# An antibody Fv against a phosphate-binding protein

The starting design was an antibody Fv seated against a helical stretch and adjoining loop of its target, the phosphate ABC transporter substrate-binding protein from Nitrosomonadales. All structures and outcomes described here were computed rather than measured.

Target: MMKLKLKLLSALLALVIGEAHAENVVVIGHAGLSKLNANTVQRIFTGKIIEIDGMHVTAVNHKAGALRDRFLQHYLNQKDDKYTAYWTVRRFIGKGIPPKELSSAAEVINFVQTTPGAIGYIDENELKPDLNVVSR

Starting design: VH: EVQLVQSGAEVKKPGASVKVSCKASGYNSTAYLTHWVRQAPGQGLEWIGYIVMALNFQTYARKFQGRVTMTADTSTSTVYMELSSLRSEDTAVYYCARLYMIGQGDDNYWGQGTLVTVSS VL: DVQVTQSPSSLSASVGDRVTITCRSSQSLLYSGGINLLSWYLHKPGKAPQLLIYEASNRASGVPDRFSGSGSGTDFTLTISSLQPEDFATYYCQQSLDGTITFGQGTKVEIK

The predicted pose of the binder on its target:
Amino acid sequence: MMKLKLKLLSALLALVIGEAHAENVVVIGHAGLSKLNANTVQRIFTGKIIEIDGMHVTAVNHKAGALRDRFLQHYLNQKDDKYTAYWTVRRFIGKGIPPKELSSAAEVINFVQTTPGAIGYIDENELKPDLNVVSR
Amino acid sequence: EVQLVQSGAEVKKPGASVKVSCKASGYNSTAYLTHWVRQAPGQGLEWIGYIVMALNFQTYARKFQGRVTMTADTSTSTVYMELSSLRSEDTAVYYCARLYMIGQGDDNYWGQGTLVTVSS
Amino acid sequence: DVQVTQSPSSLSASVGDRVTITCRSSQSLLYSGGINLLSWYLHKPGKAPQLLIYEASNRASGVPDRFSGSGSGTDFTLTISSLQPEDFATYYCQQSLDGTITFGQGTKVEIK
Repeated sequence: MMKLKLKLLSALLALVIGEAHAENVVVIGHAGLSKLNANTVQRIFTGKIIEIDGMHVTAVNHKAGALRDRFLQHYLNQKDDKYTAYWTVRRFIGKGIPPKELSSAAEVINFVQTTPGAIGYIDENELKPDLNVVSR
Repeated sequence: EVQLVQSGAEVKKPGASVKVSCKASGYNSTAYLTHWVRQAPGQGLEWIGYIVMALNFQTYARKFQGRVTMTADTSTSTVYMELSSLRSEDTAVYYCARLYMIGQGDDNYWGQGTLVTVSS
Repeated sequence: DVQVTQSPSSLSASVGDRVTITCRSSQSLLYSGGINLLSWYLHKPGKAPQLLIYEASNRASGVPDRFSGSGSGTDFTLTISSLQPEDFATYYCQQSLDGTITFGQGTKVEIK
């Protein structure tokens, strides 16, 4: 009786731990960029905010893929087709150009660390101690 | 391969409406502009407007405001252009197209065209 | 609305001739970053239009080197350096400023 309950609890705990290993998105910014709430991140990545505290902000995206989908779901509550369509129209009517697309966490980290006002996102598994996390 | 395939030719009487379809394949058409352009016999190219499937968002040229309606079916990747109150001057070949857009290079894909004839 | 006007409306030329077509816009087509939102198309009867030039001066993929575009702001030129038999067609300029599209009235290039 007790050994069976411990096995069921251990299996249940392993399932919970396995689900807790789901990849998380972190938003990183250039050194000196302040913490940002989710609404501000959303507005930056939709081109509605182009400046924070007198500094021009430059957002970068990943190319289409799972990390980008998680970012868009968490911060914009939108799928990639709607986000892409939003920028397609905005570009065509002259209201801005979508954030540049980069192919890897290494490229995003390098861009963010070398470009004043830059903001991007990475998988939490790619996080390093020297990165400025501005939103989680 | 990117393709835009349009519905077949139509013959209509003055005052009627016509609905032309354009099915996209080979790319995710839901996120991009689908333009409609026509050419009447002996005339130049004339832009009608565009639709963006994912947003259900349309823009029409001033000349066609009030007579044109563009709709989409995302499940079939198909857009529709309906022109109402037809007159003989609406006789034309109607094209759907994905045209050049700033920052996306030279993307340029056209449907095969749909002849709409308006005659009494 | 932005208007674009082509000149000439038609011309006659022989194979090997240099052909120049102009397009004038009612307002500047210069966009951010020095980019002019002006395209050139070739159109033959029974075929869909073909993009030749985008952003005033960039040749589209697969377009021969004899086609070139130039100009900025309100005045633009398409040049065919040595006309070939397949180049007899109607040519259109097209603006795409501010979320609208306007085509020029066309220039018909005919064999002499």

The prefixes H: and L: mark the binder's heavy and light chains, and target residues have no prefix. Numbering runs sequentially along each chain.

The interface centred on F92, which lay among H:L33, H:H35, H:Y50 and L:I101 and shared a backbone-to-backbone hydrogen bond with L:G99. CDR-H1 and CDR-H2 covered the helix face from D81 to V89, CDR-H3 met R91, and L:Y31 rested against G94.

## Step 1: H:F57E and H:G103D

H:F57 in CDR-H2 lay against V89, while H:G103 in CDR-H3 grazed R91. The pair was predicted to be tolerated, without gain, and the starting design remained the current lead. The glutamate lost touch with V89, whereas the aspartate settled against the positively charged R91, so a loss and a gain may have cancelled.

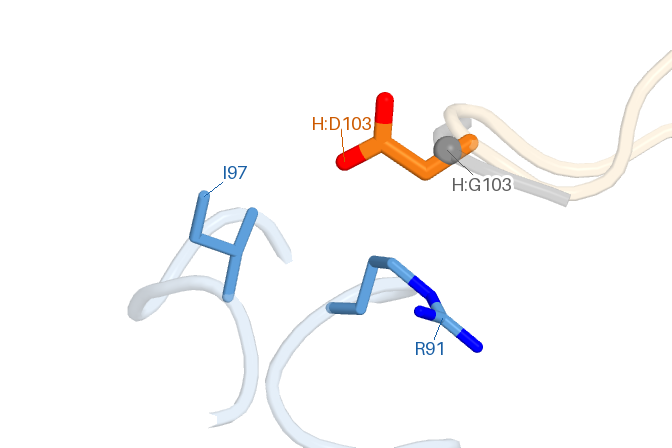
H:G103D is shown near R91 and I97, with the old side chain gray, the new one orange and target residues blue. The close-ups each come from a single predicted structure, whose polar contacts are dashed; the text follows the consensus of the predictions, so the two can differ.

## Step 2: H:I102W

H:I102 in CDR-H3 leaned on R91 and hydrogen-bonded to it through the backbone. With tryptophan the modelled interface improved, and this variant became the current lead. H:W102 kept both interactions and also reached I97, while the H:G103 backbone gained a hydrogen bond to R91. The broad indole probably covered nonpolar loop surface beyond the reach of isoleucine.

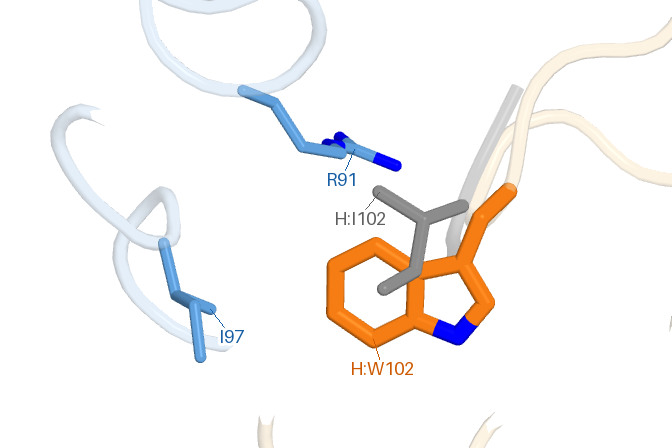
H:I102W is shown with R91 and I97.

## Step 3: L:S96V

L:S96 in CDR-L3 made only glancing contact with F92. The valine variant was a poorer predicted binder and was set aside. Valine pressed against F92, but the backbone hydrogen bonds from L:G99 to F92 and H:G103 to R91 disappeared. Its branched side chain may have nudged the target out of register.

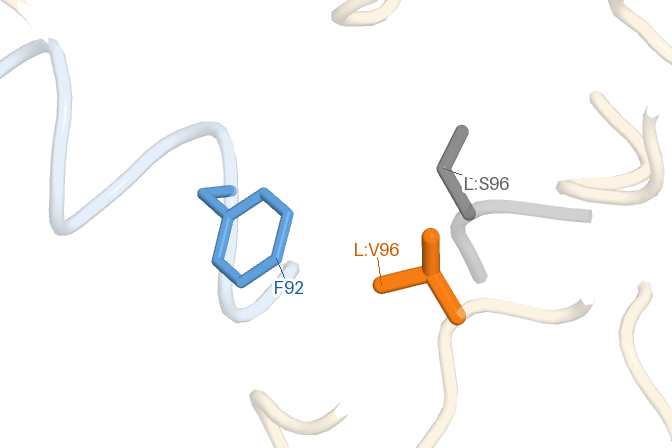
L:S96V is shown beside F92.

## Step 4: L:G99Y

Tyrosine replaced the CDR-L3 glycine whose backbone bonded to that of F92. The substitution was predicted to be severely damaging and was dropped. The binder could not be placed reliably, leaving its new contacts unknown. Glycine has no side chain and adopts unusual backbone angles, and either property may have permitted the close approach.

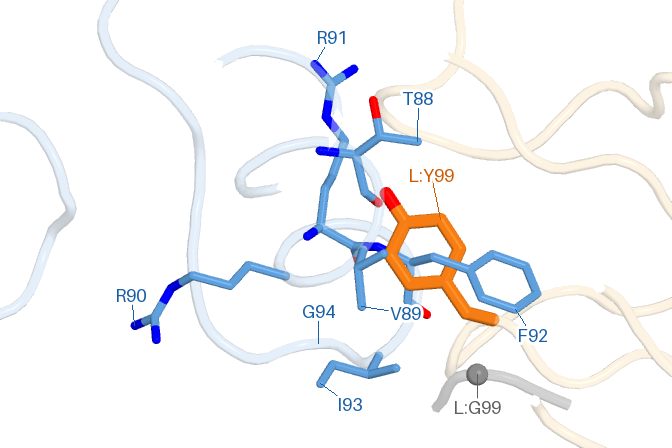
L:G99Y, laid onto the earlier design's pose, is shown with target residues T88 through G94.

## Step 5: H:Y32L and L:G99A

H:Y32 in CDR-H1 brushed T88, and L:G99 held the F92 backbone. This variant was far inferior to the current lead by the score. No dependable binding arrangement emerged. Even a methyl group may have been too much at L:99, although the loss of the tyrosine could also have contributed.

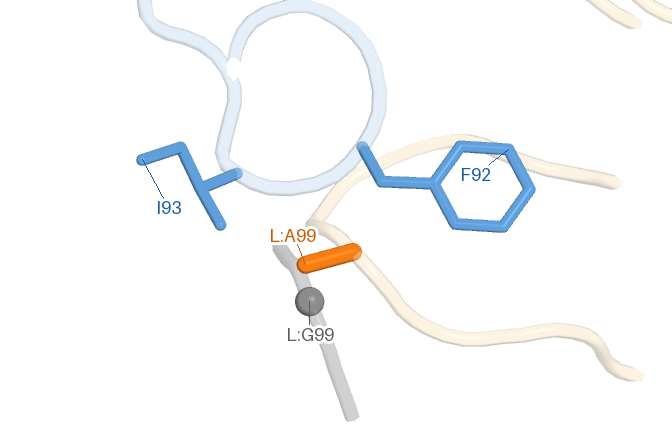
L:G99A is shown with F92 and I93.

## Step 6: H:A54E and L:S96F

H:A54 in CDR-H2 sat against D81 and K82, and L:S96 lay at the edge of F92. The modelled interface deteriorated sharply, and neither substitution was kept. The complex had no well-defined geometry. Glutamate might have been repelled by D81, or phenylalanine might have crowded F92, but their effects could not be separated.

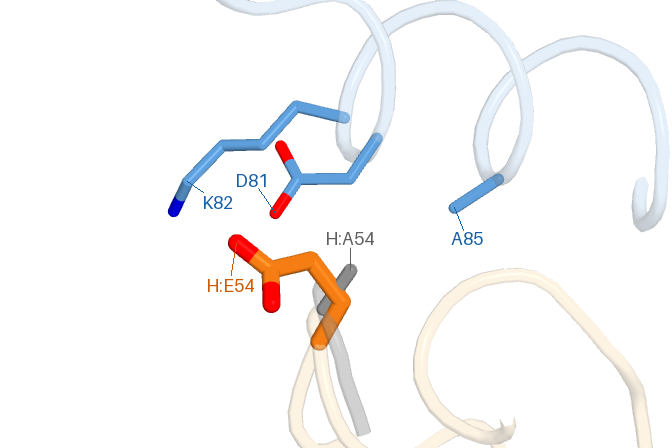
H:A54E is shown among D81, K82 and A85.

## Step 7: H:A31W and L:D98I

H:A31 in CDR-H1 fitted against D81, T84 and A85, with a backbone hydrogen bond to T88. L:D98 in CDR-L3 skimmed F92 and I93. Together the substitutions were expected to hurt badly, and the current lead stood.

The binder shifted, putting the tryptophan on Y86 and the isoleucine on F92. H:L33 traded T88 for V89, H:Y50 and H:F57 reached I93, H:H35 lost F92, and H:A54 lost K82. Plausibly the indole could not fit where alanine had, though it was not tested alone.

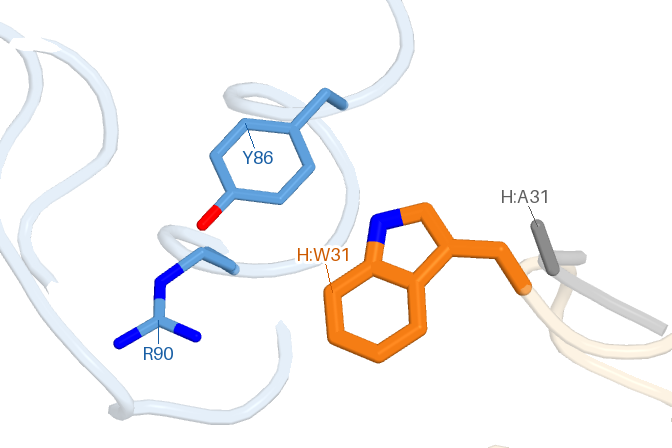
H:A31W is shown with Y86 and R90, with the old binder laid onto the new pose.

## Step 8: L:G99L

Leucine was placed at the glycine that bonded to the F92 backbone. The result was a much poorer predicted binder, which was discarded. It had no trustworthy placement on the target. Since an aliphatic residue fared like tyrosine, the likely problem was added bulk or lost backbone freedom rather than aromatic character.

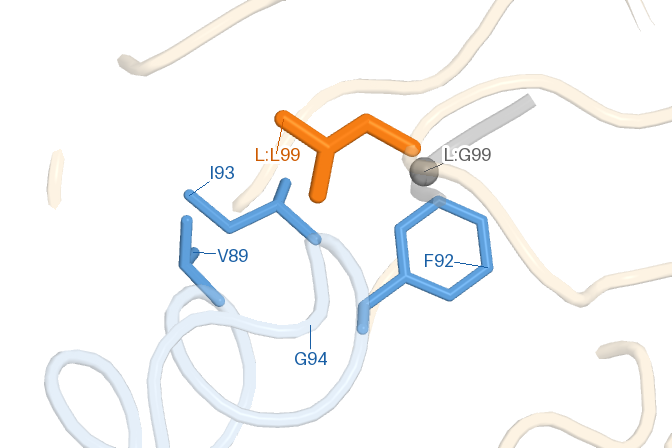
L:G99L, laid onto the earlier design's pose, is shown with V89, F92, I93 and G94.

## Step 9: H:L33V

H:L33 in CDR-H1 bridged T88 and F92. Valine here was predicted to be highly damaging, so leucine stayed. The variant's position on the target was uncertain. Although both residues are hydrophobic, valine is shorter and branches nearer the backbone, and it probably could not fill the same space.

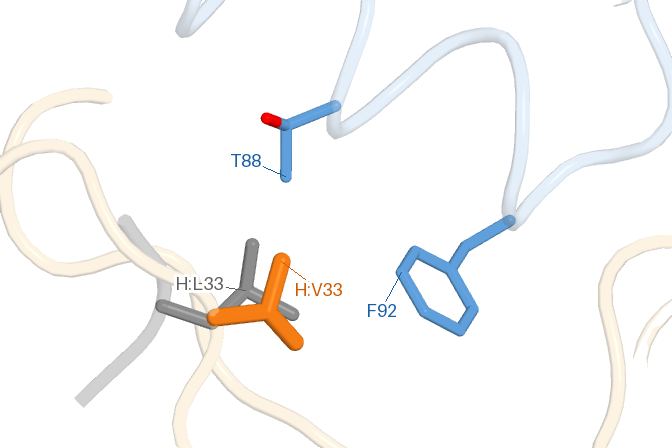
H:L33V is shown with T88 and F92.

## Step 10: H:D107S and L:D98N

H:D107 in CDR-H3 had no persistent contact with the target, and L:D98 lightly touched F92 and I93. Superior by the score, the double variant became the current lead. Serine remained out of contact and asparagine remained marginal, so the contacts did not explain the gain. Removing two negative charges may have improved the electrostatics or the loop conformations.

──────────

## TASK DESCRIPTION
Say how many lines above contain the string "earlier", writing only the number.

## WRITTEN ANSWER
2